Mr. Neame said that Downton’s “soapiness” was a key ingredient in a successful formula. “Like lots of British producers, I’ve worked on a lot of things with aristocrats and servants,” he said. “But Julian can write this world in a way no one else can, and in ‘Downton’ he has reinvented the genre, and made it a costume drama with the pace and rapidity of storytelling of a modern series.”

That reinvention has had a considerable influence on television, from “Mr. Selfridge” for ITV and Steve McQueen (whose 2013 film “12 Years a Slave” won the Oscar for best picture) with “Codes of Conduct” for HBO, to Mr. Fellowes’s new projects: “The Gilded Age,” set in 19th-century New York high society, for NBC, and the Victorian-era “Doctor Thorne,” based on a Trollope novel, for ITV.

Whether the actors, made internationally famous by “Downton,” will continue to have substantial careers is unsure. Dan Stevens, who played the unexpected heir to Downton and romantic interest to Ms. Dockery’s character, left the show after three seasons to pursue other roles but hasn’t been particularly visible since. Mr. Fellowes put it succinctly. “The young ones, they are stars now — but are they?”

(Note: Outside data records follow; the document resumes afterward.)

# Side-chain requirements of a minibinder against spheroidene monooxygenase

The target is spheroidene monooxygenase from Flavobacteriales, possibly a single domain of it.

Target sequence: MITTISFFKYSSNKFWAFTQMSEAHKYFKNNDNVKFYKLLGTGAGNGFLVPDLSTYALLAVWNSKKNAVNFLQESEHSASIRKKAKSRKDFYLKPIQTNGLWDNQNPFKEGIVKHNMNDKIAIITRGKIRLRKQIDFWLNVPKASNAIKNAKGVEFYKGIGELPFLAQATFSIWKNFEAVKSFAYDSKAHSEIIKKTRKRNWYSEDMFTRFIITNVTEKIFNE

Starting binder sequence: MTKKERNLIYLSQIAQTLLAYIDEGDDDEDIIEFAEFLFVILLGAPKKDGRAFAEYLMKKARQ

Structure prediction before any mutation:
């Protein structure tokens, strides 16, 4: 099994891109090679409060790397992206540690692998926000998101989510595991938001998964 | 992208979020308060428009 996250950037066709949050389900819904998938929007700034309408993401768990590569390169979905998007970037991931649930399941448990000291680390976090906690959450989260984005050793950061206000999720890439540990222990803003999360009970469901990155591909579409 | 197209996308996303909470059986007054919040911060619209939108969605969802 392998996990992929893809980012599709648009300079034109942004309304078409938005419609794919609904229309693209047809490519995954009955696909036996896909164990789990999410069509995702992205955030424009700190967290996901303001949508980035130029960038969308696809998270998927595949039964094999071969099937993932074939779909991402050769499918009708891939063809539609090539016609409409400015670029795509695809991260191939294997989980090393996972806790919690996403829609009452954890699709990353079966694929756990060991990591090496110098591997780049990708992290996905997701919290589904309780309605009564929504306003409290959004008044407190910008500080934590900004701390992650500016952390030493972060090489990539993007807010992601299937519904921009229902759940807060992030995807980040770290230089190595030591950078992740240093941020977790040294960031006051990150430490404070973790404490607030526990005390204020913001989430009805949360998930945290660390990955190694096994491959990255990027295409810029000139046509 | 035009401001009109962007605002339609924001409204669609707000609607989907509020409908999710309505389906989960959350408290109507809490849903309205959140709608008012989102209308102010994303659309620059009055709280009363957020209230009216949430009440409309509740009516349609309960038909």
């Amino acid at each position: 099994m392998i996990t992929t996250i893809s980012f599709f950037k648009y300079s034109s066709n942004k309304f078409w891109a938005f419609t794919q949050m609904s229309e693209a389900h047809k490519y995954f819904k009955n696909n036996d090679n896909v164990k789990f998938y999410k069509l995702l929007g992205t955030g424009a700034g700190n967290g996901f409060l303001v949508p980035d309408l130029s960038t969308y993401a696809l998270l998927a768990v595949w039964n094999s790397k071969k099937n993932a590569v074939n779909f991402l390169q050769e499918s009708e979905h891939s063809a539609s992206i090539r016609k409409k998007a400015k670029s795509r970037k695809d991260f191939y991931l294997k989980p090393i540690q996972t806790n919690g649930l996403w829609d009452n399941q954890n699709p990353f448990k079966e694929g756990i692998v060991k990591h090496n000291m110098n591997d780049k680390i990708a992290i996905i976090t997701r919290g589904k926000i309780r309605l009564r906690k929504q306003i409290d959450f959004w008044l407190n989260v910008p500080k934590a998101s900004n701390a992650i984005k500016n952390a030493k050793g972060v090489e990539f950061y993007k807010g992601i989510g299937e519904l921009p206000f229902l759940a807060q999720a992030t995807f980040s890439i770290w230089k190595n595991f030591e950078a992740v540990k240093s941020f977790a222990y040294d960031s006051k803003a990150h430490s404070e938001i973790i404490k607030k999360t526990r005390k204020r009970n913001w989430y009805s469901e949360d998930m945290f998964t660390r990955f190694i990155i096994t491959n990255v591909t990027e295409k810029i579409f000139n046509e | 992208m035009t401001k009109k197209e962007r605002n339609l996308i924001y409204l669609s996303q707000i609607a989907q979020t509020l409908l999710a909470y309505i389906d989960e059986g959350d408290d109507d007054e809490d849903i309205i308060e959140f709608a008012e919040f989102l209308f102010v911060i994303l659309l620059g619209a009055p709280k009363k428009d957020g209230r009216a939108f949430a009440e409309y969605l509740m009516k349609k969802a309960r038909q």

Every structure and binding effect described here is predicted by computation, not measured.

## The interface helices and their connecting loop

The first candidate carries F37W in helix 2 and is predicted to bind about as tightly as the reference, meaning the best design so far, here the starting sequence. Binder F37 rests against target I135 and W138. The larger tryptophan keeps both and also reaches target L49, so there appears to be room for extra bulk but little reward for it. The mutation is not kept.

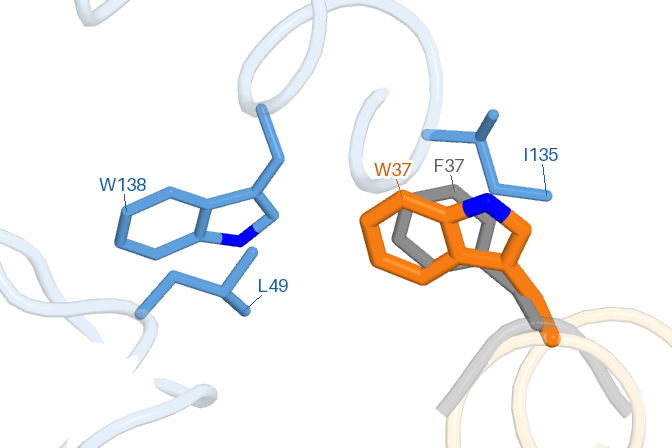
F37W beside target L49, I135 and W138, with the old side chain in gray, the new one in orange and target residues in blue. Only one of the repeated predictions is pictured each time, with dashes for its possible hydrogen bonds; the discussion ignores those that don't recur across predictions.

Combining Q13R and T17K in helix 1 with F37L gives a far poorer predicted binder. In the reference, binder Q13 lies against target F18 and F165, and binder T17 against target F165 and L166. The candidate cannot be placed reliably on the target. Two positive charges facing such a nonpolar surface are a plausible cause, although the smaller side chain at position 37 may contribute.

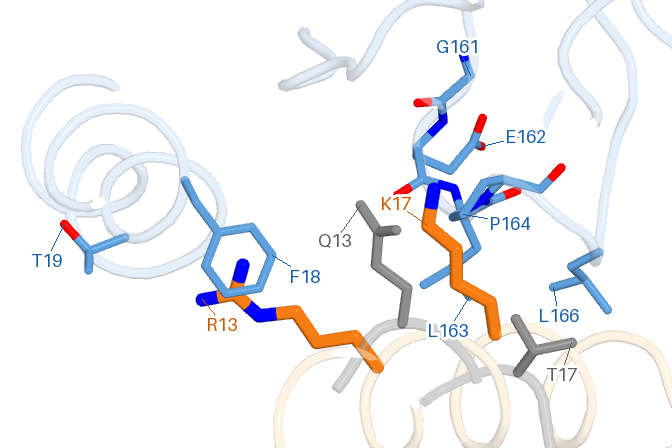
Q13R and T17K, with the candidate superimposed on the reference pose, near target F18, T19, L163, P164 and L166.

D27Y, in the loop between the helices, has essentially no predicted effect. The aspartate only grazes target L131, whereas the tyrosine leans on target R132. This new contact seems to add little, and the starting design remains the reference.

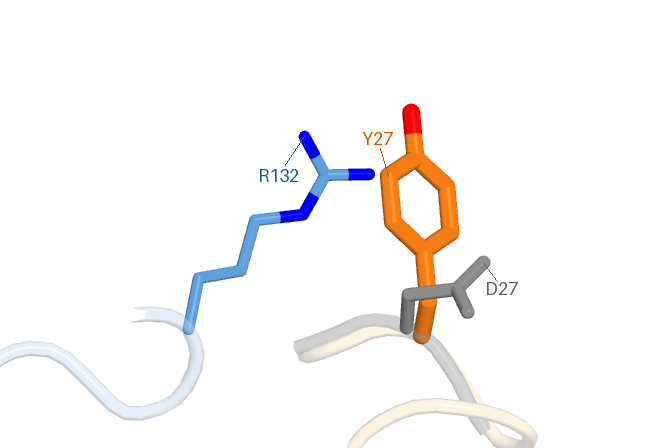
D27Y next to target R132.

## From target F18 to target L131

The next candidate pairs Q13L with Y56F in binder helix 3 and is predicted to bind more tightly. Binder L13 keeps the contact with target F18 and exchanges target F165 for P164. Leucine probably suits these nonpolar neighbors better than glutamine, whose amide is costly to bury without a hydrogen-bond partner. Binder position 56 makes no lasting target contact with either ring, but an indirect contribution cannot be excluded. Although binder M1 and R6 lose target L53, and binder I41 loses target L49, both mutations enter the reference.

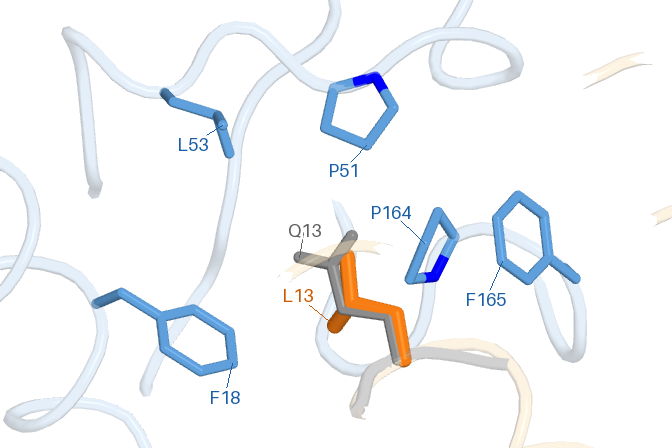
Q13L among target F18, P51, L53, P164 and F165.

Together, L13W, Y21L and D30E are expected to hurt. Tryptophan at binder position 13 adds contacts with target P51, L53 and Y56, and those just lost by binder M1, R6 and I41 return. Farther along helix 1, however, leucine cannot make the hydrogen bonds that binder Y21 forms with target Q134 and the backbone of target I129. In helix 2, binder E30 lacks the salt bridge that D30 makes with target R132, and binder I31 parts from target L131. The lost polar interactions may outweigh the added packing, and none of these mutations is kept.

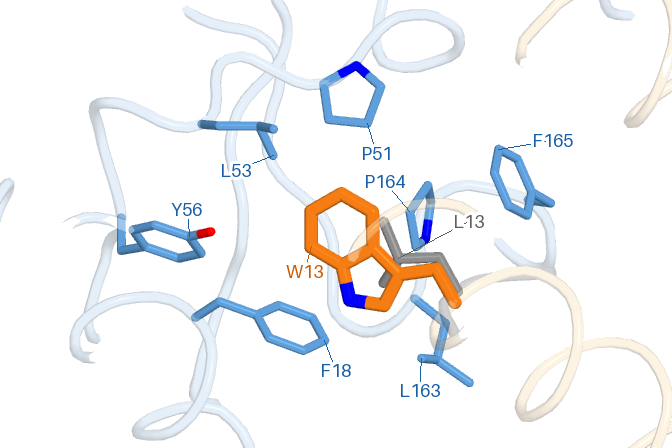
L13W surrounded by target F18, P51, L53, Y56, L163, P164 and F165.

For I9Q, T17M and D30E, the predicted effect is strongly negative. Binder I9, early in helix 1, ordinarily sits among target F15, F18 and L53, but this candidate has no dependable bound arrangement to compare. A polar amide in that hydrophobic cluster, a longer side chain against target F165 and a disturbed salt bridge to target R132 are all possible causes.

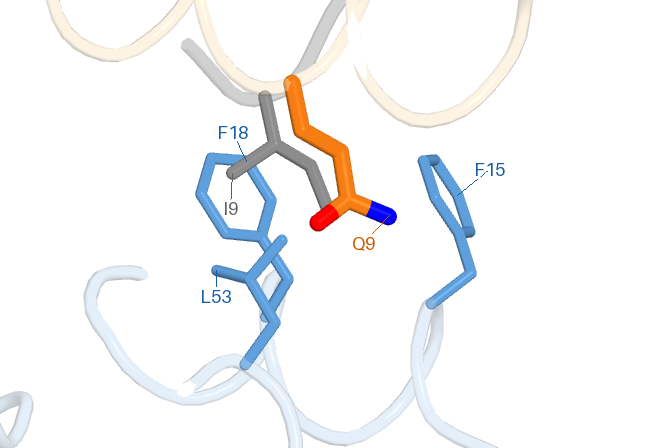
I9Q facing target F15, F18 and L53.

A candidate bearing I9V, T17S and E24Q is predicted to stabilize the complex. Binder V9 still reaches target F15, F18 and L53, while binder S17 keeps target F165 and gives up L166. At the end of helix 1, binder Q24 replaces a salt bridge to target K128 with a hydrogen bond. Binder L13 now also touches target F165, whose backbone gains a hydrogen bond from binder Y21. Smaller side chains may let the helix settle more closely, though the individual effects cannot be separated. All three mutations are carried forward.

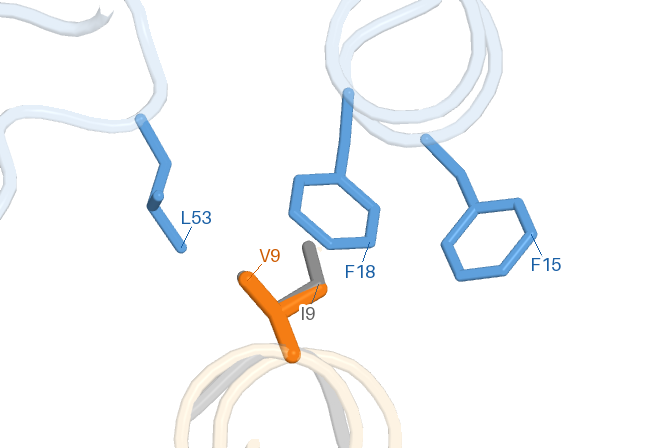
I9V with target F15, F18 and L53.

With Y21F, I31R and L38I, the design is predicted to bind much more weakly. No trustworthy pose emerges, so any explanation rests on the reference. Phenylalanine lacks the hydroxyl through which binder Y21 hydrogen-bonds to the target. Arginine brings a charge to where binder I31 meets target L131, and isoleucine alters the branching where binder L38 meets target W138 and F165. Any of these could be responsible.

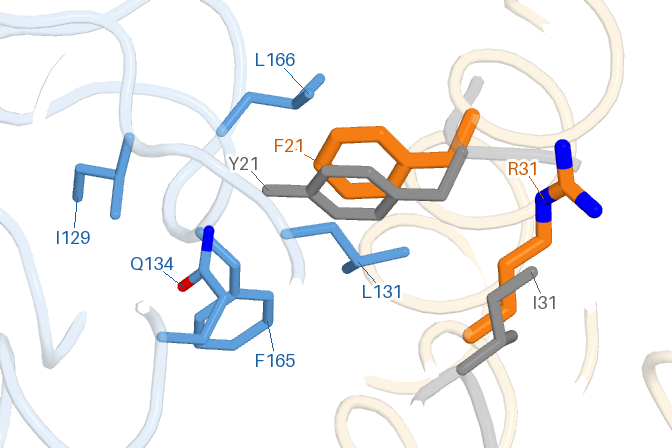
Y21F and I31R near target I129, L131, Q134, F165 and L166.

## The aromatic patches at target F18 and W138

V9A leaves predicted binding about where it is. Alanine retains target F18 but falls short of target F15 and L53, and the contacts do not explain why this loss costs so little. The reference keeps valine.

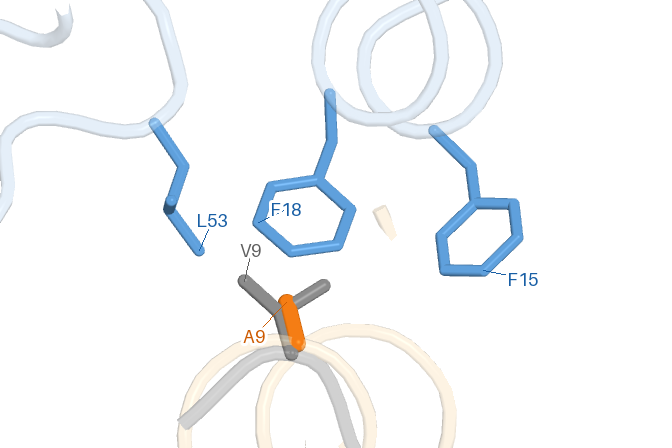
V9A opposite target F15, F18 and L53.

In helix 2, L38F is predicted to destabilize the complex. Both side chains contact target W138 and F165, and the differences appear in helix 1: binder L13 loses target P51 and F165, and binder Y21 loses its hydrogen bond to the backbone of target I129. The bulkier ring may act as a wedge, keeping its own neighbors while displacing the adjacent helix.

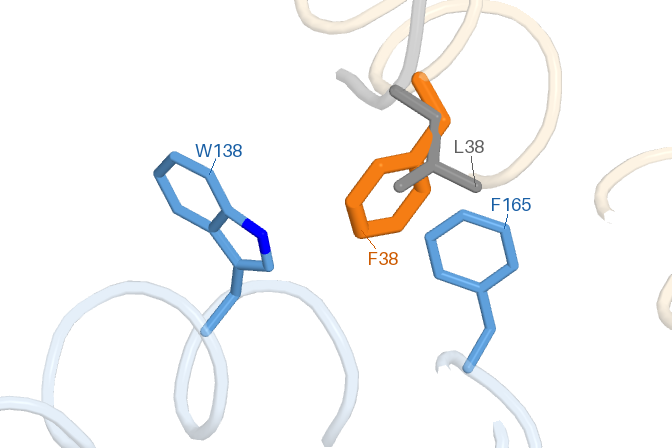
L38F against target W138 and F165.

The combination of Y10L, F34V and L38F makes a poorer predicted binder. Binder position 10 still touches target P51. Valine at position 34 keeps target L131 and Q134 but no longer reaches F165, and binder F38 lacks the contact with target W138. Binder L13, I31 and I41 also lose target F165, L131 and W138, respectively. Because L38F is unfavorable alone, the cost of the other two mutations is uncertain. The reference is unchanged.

Although the series has abounded in historical references — from the trenches of the First World War to the arrival of refrigerators and the Teapot Dome Scandal in the United States — Season 6 contains few concrete reminders of events in the outside world. (Although Neville Chamberlain, then the minister of health, does come to visit.) Instead, the series seems to show the characters taking in the social realities that have been consistently alluded to in previous episodes.

Well, sort of. Constant talk of social change doesn’t seem to have impaired the gorgeous clothes, the impeccable manners, the elaborate dinners, the ritualized service and the sense of community that have made the series irresistible to audiences across cultures.

“I think Americans in particular love the show because of the way character is defined in relation to social position and the way a stratified culture offers you possibilities or constrains you,” said the American-born Michael Engler, who directed Episodes 5 and 6 as well as the Christmas special in the final season. “What’s interesting for us is that the dignity of anybody below stairs is as integrally related to the well-being of the house and family as above stairs. In the end, they are a kind of family; they are all equally invested.”

He gestured at the magnificent proportions of Highclere’s drawing room, familiar to viewers. “And then you have all this; you couldn’t build these sets,” he said. “Nobody does this kind of period drama better than the British. You always have the feeling it rings true; this is how it would have happened.”

Bearing out his words, the show’s historical adviser, Alastair Bruce, checked the dinner table for accuracy before the actors began to rehearse their scene.

“Even if no one would know if the wrong fork was there, it’s the subconscious elements that help make ‘Downton Abbey’ succeed,” he said. “The series charts the diminution of aristocratic life from its heyday to a period that we’re still living through really, and you’ve got to get every stage of that right.” He paused. “What I love about the ‘Downton Abbey’ story is that we all know it’s going to end — and they don’t.”

Ms. Carmichael, who plays Lady Edith, looked up. “Yes, we do,” she said. “We’re all going to cry.”